20 Aralık 2012

EMİLİ HANGİ SUÇTAN ÖTÜRÜ ÖLDÜRÜLDÜ?

Amerika Birleşik Devletlerinde yine bir okul katliamı gündemin ilk sırasına oturdu. Connecticut eyaletinin Newtown kentindeki Sandy ilkokuluna, 20 yaşındaki bir genç tarafından düzenlenen saldırı 18’i anaokulu öğrencisi çocuk, 27 kişinin ölümüyle sonuçlandı. 5-10 yaşlarındaki çocukların üzerine 100’ü aşkın kurşun boşaltan saldırgan genç son kurşunu kendisine sıkarak hayatına son verdi.

Amerika’nın yaşadığı ilk okul saldırısı değil bu… Hatta Avrupa’da da bu saldırının birçok örneğini yakın zamanlarda görebildik.

Almanya, Finlandiya, Brezilya ve Amerika’da son 10 yılda sadece okullara yönelik silahlı saldırılarda çoğunluğu küçük çocukların oluşturduğu 100’ü aşkın kişi hayatını kaybetti. Katliamların düşündürücü bir yönü ise tetiğe basan katillerin 16-22 yaş aralığında olması…

Bu istatistikler sonucunda şu sorulara cevap bulmak gerekiyor. Bebek yüzlü katiller, masum savunmasız küçük çocukları hedef alacak bir cinnet haline nasıl girebiliyor? Bu şuursuzluğu doğuran sebepler nedir?

Olayı sadece Amerikan silah üretimi ve silahlanma yaşına indirgeyerek değerlendirmek, toplumun içten içe çürümüş yönlerinin görülmesine engel olacaktır. Sorun, Batının ürettiği ve dünyaya ihraç etmeye çalıştığı hayat algısındadır. Annesinin ilgi ve sevgisine en çok kendisinin layık olduğunu düşünen bu çocuklar, aldığı ücret sebebiyle kendisini yıllarca ihmal eden annesini ve buna sebep olarak gördüğü anaokulu öğrencilerini öldürebilmeyi tercih ediyor. Bebek yüzlü katiller ve çocuk kurbanlar, idealize edilen Kapitalist, liberal, demokratik yaşam biçiminin sonuçları olarak karşımızda duruyor.

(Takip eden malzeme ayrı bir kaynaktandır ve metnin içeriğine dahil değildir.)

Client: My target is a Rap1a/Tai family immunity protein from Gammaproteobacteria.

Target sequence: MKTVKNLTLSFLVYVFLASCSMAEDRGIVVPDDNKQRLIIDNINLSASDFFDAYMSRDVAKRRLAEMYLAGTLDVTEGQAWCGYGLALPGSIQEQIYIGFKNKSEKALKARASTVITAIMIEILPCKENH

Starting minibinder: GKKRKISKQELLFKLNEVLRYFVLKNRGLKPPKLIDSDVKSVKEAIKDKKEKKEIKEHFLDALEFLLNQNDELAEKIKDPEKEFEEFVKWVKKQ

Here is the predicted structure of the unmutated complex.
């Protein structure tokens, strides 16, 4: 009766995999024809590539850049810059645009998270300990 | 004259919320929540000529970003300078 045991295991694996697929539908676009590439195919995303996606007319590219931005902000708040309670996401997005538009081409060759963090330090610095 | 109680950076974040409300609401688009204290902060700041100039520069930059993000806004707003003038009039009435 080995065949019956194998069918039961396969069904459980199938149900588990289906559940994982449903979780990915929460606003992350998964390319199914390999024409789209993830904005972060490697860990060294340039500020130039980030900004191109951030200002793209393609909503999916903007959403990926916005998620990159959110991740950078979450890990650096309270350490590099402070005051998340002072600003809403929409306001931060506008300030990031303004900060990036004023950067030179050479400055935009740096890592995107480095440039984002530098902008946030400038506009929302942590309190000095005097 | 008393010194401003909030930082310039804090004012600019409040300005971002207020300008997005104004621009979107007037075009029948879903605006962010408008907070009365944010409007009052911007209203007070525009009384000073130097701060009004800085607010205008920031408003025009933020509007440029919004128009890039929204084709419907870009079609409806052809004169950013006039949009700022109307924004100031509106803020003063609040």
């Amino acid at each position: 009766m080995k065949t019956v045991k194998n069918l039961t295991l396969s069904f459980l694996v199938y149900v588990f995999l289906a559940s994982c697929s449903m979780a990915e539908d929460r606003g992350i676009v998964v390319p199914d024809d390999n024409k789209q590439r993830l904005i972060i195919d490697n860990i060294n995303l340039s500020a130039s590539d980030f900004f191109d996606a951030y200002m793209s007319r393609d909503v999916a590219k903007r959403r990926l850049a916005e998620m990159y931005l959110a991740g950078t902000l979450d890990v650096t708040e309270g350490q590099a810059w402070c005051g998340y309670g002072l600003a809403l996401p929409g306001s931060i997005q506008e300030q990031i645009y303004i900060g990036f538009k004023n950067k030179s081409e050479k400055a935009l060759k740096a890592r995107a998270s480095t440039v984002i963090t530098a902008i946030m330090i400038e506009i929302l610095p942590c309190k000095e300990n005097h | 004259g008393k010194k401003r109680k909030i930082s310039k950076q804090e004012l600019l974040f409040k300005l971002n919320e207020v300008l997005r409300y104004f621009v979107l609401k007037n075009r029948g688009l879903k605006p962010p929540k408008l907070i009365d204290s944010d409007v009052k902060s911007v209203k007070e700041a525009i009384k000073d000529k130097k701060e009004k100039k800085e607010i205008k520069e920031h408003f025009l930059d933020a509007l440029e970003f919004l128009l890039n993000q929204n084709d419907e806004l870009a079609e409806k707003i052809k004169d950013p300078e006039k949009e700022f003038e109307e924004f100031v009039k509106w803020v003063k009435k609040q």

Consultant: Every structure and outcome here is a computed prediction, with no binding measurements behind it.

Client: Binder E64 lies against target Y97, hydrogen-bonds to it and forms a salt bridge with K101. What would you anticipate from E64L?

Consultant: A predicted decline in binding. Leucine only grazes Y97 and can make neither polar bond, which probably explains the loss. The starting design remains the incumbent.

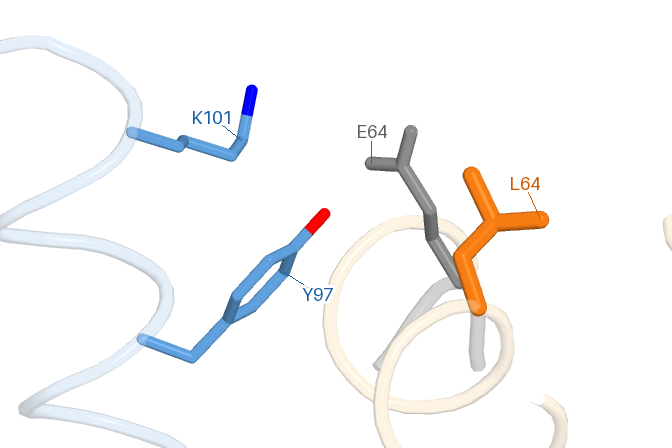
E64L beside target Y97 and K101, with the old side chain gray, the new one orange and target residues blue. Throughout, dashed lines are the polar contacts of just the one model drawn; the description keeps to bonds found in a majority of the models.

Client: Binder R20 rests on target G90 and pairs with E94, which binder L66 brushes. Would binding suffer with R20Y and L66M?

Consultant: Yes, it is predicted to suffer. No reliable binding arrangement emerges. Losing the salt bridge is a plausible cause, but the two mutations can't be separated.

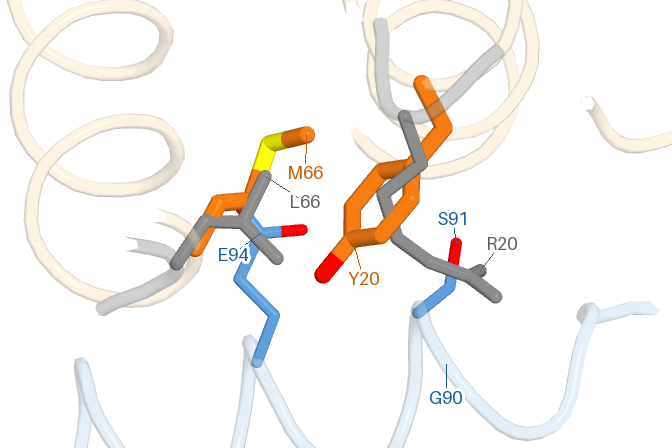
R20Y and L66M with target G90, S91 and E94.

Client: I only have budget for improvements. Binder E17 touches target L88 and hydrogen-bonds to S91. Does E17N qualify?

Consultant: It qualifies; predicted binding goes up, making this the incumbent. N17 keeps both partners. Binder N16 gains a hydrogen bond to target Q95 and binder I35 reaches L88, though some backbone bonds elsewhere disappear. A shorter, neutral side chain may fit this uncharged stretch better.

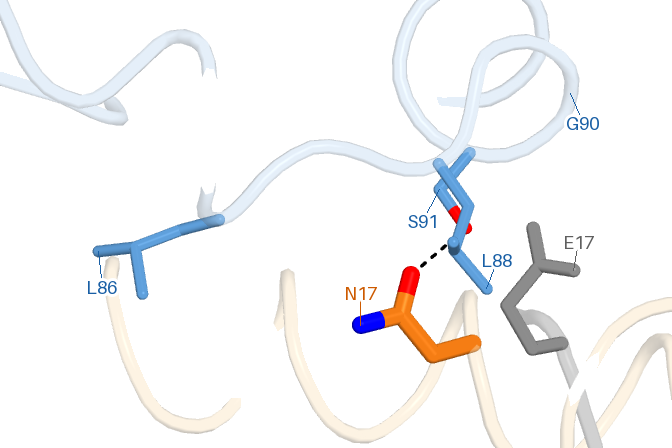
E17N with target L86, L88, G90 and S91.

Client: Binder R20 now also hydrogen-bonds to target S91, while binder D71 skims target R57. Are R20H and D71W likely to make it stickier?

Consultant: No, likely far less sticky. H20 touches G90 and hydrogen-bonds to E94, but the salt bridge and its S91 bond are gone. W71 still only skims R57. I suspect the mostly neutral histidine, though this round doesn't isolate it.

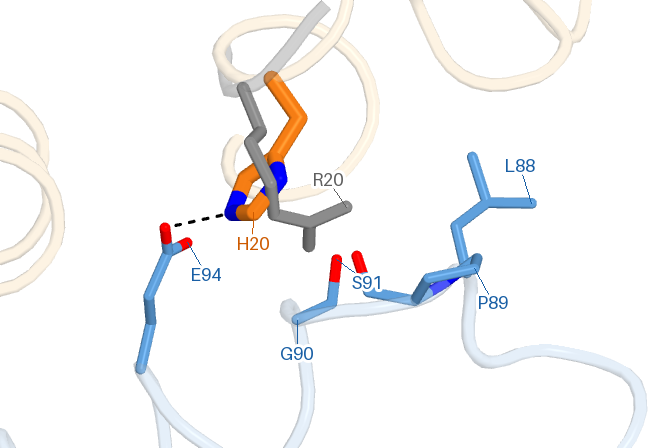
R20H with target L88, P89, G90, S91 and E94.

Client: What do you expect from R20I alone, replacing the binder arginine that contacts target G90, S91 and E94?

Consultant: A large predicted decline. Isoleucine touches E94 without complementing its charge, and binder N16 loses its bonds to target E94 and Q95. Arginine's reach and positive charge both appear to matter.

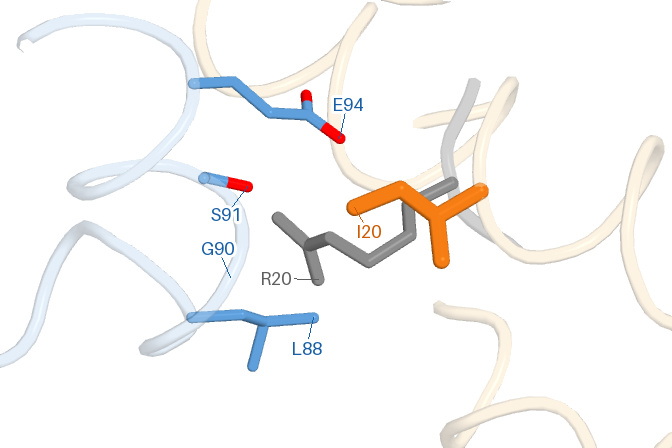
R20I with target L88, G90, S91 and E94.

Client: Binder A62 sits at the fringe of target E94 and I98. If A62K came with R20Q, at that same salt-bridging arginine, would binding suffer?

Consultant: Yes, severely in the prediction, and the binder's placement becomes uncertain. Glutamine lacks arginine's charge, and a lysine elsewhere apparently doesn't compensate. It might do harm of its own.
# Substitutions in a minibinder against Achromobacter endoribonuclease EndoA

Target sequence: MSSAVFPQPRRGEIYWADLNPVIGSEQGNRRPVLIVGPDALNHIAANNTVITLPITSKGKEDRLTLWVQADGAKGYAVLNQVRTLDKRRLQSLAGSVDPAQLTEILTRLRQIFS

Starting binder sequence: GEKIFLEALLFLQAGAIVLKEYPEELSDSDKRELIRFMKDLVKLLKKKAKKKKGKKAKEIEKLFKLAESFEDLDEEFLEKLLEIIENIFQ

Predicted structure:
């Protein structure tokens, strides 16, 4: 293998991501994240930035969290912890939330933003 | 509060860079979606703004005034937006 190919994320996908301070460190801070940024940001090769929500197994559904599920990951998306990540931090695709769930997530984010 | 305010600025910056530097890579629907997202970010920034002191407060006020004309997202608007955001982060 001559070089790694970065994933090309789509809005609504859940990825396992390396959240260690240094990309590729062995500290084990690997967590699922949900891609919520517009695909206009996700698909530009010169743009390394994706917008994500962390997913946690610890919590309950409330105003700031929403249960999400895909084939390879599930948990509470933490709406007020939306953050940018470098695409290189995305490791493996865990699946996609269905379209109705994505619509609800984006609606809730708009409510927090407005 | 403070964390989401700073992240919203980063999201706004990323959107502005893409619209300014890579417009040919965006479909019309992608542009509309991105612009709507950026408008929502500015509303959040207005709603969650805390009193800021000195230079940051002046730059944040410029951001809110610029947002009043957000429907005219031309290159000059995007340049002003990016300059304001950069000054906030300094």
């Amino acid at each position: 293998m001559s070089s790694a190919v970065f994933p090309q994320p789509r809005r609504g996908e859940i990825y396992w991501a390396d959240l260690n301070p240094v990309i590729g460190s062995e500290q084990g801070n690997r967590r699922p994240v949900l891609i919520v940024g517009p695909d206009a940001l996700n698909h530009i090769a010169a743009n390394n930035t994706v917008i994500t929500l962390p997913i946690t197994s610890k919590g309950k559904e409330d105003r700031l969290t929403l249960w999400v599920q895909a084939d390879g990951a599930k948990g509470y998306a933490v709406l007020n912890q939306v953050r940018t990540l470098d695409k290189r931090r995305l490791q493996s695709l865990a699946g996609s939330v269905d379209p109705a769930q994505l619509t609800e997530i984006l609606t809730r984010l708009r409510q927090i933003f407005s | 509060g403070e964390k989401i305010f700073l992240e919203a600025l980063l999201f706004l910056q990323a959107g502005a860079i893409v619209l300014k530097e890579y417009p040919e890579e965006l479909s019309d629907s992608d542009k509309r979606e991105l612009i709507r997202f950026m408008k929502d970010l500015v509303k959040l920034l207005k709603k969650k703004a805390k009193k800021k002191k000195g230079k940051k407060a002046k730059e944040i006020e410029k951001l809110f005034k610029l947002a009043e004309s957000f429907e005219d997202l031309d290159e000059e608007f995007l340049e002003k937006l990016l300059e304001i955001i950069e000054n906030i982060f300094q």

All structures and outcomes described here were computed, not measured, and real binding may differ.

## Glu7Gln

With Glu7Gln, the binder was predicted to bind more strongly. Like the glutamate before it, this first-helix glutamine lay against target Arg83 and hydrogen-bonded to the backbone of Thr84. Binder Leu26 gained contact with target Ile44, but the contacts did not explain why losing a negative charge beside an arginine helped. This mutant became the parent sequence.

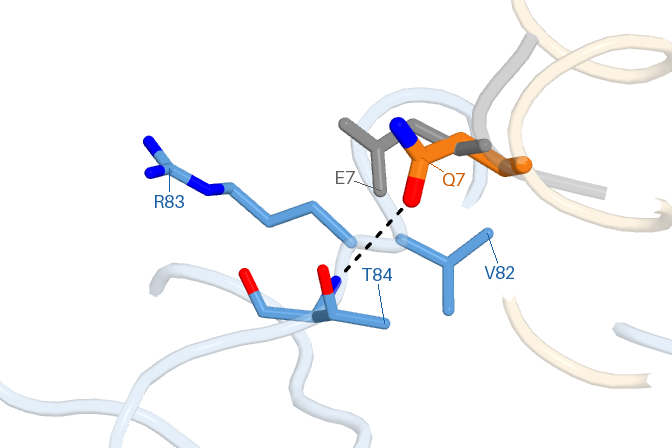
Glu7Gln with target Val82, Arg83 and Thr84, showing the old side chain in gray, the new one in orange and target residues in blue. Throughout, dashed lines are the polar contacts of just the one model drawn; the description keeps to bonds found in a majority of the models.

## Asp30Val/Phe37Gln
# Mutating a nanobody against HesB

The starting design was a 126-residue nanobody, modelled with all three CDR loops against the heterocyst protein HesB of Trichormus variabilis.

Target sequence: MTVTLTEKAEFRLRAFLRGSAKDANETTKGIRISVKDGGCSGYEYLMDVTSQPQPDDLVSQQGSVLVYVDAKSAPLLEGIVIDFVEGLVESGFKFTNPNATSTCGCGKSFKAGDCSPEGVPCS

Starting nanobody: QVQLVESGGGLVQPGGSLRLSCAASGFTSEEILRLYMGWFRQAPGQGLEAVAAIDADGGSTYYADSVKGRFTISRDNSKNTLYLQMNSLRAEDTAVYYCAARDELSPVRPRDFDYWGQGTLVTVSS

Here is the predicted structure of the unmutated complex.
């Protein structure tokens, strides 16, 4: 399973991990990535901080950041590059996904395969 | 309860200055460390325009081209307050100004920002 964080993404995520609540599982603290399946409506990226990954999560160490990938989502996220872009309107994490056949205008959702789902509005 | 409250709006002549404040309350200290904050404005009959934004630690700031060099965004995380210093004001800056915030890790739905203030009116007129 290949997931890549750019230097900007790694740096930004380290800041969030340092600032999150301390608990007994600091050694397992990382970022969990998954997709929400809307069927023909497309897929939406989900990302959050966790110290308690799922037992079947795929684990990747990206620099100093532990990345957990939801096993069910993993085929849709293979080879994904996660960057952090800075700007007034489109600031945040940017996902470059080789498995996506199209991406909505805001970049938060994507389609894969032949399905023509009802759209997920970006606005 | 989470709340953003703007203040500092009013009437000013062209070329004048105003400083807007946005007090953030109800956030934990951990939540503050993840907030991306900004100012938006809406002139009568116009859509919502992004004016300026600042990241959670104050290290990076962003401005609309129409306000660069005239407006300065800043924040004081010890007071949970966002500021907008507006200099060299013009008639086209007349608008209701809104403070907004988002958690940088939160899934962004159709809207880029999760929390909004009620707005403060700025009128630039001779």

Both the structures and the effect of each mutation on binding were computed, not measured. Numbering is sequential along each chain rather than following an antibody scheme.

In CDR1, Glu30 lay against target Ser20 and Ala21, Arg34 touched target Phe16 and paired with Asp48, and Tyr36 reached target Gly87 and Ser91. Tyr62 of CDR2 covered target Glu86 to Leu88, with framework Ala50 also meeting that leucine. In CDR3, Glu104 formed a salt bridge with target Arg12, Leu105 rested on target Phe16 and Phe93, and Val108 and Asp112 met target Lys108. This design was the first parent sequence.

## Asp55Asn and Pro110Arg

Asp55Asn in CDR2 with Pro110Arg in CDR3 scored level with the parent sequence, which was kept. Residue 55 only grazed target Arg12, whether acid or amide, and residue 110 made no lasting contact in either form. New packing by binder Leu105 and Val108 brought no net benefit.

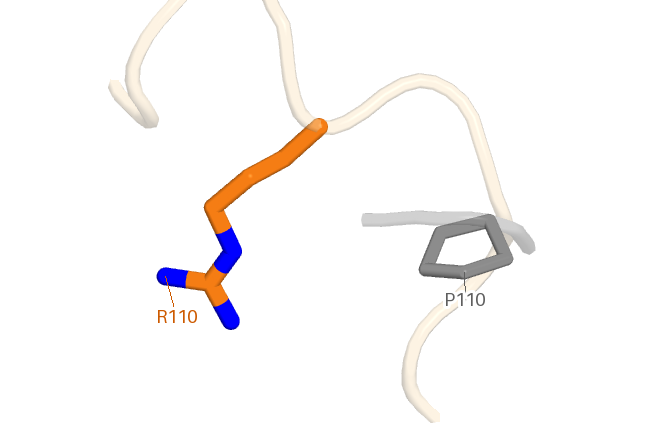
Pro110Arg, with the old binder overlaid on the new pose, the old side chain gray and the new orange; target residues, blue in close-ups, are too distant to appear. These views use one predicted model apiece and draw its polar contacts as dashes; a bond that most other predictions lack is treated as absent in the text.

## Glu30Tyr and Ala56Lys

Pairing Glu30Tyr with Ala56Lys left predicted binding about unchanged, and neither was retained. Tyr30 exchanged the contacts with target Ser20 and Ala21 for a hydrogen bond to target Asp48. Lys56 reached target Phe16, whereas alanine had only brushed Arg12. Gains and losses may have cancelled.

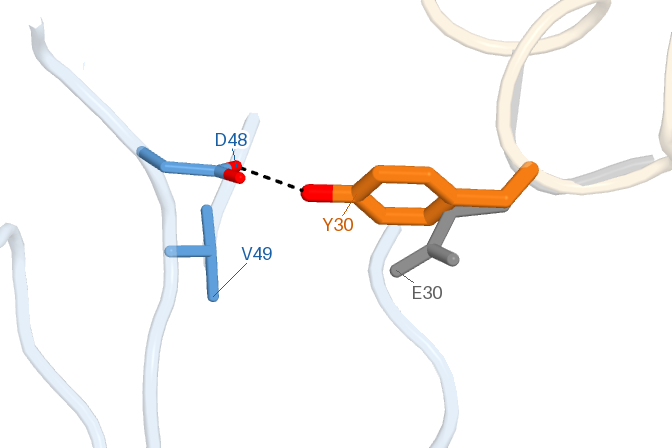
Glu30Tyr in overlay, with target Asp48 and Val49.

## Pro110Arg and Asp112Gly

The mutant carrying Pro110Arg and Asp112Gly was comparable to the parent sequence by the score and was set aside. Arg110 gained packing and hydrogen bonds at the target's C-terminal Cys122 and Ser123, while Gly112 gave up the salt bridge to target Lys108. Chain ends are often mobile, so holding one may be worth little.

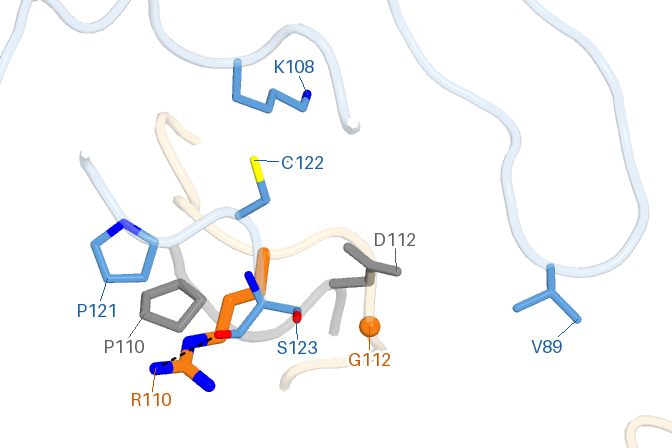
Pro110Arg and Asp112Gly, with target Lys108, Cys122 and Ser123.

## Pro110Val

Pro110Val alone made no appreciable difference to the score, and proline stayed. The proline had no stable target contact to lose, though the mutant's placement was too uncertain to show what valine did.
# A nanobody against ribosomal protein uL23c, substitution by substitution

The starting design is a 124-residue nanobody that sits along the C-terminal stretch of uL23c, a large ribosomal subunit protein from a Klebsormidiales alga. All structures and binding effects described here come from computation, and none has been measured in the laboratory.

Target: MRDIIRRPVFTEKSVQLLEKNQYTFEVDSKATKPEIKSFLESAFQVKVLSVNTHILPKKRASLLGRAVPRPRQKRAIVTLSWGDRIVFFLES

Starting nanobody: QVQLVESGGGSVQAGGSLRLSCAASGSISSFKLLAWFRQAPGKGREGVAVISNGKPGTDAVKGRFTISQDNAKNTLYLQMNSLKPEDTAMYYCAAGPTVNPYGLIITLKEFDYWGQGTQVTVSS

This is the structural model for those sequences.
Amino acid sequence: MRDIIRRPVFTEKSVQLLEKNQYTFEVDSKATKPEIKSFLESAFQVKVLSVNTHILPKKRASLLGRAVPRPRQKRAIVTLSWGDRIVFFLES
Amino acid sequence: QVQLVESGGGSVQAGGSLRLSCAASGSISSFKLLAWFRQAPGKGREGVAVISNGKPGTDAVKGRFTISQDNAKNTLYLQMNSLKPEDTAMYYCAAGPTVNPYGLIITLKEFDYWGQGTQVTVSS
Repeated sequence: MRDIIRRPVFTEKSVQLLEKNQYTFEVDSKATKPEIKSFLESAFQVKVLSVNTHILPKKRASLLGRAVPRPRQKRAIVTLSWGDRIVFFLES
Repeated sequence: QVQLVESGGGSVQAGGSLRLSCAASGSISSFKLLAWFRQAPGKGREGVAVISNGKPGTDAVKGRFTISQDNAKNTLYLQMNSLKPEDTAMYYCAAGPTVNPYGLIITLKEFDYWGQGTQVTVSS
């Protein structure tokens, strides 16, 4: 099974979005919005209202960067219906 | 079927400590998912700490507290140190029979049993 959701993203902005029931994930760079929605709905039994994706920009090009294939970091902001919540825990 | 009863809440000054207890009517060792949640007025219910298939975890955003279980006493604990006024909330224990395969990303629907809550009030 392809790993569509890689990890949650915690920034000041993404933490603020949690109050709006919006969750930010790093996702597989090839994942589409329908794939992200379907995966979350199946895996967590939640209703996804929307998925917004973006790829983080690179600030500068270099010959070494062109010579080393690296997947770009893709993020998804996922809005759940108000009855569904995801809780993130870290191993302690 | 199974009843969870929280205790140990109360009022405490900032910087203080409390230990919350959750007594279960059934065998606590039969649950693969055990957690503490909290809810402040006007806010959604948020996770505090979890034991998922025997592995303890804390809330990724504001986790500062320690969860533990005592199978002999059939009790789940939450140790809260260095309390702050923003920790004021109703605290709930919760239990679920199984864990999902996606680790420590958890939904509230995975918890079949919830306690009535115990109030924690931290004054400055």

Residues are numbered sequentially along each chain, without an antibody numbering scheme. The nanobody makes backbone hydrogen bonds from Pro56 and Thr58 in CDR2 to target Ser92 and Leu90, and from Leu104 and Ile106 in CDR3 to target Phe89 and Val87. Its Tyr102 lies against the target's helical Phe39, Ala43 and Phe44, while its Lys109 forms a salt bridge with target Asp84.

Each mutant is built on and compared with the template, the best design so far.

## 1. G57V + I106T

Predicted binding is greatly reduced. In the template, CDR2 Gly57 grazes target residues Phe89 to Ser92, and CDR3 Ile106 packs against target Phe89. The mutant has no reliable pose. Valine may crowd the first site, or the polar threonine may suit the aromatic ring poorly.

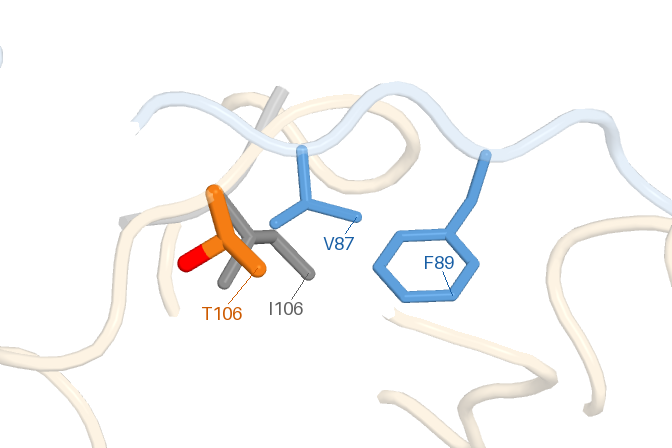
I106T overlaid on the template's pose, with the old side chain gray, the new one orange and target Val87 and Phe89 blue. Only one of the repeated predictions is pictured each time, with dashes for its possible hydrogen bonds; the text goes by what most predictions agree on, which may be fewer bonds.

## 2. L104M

Bu zihin, aynı değerler uğruna Afganistan’da, Irak’ta, Somali’de ve Vietnam’da, bizzat isteyerek bebek ve çocukları katletti. Şimdi ürettiği kokuşmuşluğun sonucu olarak namlunun kendisine döndüğünü görüyor.

Her ne kadar bir katliamda katil ve kurbandan söz etsek de, burada her iki kesimde kurban olarak görülmelidir. Biri, yaratılış amacını fark etmesi engellenerek sınırsız hazzın peşinde koşturulan gençler, diğeri ise bu kişilerin yaşamlarına son verdiği çocuklar… Yani burada mağdurlar, öldüren ve ölen çocuklar olmakta…

Bu şuur kaybının sebep olduğu etkenlerin tespiti, benzer üçüncü sayfa haberlerinin sıklaşmaya başladığı kendi coğrafyamızda almamız gereken önlemler açısından da oldukça önemli görülmelidir.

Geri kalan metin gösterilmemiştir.